The chef’s high-end comfort food sometimes seems to channel many places at once. His red-wine-braised lamb neck, falling off the bone like good osso buco, comes with excellent tart red cabbage kraut and rutabaga puree as silky smooth as a master French chef’s. Braised boneless short ribs are as tender, meanwhile, as the best beef bourguignonne, piled onto creamy polenta, ground fresh in-house, and tender, garlic-soaked escarole with nutty green chickpeas adding a Sicilian—or maybe North African—touch.
Pastry chef Ginger Fisher’s retro desserts, following the bicultural framework as loosely as everything else does, include warm sugared Berliners—deluxe Boston cream doughnuts with a Teutonic dose of Goldschläger inside—and excellent, Italian-accented dense chocolate pudding (budino) spiked with espresso and pierced with hazelnut brittle.
These sweets and much of the menu, like many great dishes, teeter on the edge of familiarity and distinctiveness, finding the sweet spot between run-of-the-mill and too strange. Dieterle’s sentimentality works by never going too far—evoking the comforts of home, but only as a starting point.
Vitals
Eat this: Sauerbratened lamb ribs, bone marrow with sea urchin, short ribs, braised lamb neck, Berliners
Drink this: The bespoke cocktails here (each $12) include the wintry Miss Roberts’ Cobbler, mellow cognac-spiked apple cider enriched with apple butter and finished with an allspice kiss of pimento dram.
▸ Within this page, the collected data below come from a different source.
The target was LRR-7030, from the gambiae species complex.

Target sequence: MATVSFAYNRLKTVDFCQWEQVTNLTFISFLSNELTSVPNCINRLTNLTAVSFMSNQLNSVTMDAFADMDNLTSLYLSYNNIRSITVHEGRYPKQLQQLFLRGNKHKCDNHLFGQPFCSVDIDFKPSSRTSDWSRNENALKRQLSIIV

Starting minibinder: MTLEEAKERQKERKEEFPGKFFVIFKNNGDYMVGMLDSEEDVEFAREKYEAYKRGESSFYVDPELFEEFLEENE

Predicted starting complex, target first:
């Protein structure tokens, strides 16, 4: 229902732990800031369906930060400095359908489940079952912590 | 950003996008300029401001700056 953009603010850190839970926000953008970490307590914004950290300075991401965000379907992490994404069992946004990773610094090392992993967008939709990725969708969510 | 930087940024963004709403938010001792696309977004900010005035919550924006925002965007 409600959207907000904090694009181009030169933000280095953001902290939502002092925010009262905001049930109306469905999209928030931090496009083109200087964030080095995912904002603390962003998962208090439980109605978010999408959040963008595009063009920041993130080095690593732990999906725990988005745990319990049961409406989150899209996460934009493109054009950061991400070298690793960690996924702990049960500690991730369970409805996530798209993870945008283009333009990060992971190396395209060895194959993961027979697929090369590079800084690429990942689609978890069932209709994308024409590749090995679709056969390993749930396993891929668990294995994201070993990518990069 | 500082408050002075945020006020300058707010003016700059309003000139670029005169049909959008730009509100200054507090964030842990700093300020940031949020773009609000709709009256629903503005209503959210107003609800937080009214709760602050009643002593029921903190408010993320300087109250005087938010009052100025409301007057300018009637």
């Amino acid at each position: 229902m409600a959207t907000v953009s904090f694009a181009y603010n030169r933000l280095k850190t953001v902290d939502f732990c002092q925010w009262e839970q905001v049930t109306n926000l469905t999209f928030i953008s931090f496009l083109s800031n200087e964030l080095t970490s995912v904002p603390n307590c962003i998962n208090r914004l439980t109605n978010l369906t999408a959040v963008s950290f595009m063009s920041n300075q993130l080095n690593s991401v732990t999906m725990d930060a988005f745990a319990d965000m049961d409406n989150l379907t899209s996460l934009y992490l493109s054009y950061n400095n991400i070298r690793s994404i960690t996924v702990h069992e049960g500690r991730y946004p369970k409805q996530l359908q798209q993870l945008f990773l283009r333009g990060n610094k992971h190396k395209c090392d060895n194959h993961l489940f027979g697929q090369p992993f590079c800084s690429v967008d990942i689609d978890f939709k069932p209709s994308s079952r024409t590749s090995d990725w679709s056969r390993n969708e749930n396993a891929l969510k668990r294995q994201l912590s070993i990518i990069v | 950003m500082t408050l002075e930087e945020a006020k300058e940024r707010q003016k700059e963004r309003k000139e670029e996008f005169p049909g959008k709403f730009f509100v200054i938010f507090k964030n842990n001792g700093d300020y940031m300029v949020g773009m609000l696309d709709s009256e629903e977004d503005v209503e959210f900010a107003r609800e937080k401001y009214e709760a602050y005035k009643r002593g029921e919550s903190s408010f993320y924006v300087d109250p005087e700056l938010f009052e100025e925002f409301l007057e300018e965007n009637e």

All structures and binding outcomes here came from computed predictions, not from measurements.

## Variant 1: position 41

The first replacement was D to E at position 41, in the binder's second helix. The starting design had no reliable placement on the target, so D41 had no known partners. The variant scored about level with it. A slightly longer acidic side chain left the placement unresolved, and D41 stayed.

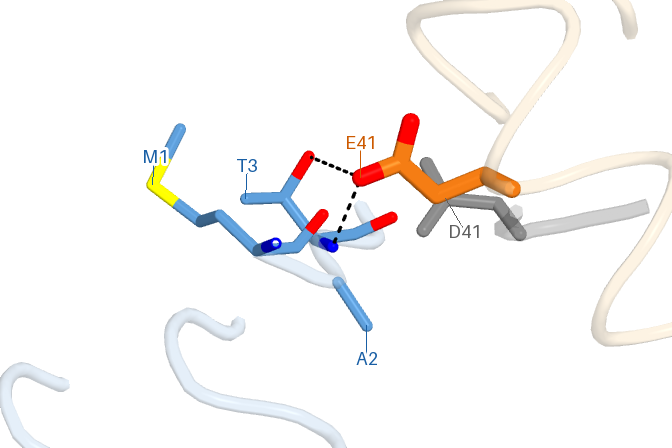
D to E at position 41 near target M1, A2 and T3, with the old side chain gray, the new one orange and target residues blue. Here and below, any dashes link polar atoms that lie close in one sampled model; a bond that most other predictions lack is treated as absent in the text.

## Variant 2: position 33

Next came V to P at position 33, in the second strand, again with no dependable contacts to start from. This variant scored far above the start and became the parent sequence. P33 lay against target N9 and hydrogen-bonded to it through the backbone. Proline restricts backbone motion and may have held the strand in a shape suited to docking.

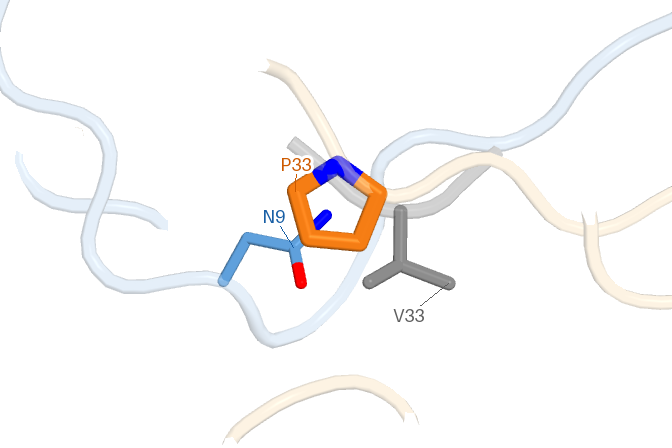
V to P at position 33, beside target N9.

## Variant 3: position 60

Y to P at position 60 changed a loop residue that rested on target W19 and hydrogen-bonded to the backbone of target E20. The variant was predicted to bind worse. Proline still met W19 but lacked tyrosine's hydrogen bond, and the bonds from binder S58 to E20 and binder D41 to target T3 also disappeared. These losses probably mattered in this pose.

Though the wine list covers the world, it’s particularly strong in German and Austrian bottles, among them well-priced, food-friendly whites like an effervescent, mineral-tinged grüner veltliner from Ecker ($46).
Conversation piece: The family focus here is most evident in a wall of photos of the staff in their youth, among them a snapshot of a young Dieterle with his dad, Harold Sr.—a first-generation German immigrant—and his Sicilian-born grandparents on his mother’s side.